Stored items from a collection
※ ※ ※
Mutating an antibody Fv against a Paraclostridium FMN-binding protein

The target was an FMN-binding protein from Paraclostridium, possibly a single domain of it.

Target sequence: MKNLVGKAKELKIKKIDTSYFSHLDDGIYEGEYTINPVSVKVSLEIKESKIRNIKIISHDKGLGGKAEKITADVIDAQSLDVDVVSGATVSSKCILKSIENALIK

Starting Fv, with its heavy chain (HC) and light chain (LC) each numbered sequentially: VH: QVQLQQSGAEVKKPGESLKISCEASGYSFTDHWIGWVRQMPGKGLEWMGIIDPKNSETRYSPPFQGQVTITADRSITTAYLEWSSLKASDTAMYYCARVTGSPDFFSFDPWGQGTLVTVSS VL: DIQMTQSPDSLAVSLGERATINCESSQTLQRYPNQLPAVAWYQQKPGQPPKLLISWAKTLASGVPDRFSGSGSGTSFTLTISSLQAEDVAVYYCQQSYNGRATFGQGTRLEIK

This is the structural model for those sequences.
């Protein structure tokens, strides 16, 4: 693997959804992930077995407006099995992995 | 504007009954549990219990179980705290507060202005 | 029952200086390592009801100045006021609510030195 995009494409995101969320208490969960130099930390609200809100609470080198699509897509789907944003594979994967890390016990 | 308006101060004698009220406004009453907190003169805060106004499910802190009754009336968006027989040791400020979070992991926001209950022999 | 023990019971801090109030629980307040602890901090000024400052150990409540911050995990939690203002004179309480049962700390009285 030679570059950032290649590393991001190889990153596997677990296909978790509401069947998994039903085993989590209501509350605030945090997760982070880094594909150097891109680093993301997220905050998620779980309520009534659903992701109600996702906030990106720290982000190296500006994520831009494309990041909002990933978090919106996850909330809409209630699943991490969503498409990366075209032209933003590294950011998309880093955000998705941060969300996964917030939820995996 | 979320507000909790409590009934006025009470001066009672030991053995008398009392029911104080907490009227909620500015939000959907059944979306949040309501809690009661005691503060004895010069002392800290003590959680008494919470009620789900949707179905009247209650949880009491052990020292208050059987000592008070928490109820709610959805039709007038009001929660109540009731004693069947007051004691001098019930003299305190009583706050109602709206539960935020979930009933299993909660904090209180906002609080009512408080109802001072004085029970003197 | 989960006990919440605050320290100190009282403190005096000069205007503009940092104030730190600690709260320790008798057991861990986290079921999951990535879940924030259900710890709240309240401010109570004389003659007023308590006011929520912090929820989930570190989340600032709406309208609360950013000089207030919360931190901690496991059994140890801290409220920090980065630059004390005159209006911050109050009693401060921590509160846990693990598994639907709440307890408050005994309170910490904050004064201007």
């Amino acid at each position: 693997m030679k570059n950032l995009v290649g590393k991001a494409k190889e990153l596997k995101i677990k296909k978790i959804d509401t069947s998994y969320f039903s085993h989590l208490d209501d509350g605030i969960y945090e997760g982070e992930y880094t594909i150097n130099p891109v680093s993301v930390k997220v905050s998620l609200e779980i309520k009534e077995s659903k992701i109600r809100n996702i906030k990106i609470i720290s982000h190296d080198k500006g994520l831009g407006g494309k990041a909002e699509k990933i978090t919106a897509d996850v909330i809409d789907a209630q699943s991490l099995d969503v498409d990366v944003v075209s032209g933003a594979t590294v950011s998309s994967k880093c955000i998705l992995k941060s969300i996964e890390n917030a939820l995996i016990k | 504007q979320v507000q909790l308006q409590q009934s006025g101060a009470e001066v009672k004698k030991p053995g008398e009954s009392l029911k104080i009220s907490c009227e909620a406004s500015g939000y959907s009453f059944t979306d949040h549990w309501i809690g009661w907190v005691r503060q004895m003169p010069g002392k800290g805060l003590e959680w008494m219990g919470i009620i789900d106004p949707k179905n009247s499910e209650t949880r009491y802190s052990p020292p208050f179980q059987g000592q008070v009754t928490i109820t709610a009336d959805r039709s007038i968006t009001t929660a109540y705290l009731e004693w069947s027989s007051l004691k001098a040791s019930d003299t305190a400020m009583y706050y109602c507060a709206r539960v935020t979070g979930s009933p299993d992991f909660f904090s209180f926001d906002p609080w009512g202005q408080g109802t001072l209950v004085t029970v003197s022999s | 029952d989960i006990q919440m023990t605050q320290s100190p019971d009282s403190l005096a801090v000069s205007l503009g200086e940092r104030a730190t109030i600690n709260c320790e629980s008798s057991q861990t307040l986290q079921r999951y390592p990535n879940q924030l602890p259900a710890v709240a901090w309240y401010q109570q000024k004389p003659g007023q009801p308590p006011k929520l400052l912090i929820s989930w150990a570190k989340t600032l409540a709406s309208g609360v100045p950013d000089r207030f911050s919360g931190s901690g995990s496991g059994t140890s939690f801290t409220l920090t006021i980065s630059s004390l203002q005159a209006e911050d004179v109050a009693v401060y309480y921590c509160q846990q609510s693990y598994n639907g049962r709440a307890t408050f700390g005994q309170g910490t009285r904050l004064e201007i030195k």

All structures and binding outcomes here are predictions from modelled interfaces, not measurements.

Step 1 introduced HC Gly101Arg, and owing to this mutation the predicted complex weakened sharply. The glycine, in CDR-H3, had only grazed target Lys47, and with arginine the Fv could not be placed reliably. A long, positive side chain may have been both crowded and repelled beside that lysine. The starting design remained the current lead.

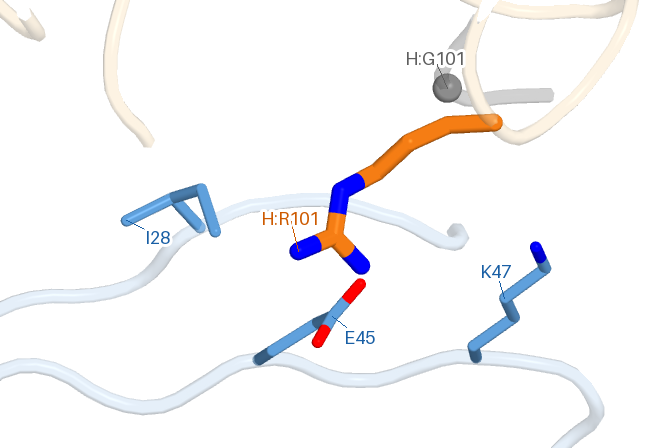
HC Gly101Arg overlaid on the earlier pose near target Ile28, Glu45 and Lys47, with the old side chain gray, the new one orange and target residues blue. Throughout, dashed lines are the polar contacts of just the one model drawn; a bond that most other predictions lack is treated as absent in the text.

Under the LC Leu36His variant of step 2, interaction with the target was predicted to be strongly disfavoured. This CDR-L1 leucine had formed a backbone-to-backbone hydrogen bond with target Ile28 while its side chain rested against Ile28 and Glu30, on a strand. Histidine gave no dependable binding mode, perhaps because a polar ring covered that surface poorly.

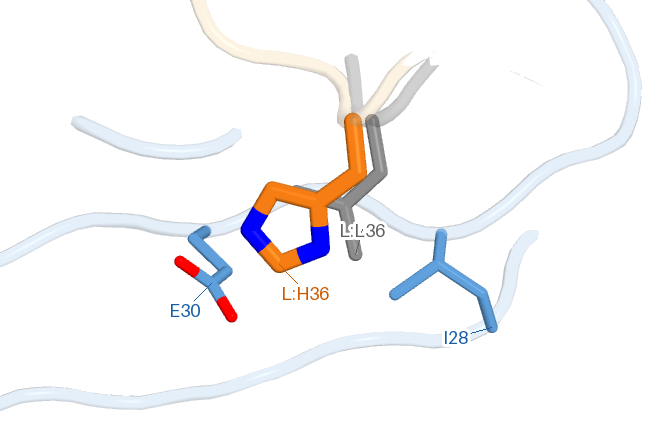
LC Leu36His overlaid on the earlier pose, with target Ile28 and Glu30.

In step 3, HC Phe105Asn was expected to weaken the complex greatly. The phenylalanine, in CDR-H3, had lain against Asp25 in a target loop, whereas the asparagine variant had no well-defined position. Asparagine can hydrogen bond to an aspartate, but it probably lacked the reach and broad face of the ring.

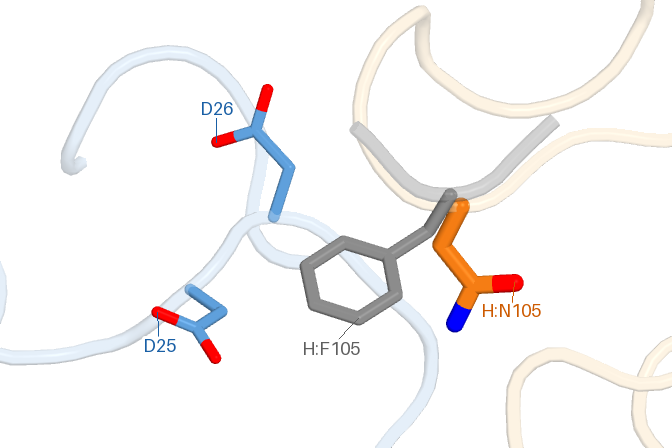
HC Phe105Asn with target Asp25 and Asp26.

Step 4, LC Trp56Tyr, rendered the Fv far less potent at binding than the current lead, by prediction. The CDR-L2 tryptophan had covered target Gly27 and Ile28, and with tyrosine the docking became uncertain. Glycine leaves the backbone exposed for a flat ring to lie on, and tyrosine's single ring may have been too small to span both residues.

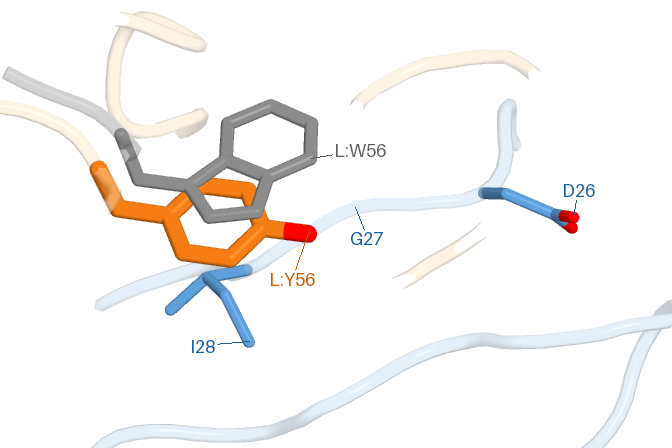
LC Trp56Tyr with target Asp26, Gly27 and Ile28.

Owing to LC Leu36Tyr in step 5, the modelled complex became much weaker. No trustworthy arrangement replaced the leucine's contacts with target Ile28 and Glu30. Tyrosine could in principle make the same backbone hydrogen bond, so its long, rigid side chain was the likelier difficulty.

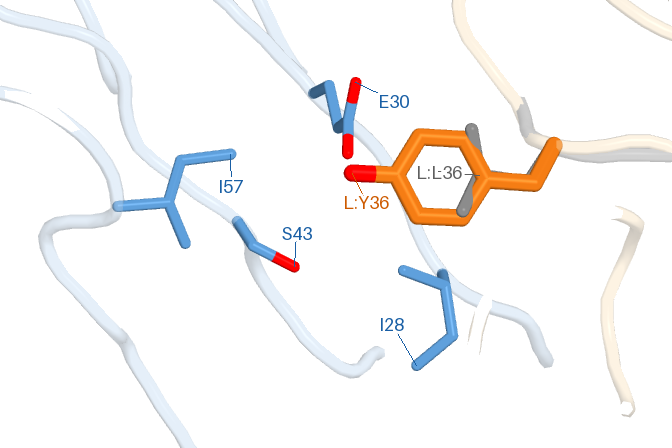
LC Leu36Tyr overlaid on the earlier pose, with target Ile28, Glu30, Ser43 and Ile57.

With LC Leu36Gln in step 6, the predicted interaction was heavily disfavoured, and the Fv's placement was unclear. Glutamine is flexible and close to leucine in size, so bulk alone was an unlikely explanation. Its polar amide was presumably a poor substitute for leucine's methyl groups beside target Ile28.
※ ※ ※
Exercise directions:
Gather from the records above every line containing the string "predictions".

Task response:
All structures and binding outcomes here are predictions from modelled interfaces, not measurements.
HC Gly101Arg overlaid on the earlier pose near target Ile28, Glu45 and Lys47, with the old side chain gray, the new one orange and target residues blue. Throughout, dashed lines are the polar contacts of just the one model drawn; a bond that most other predictions lack is treated as absent in the text.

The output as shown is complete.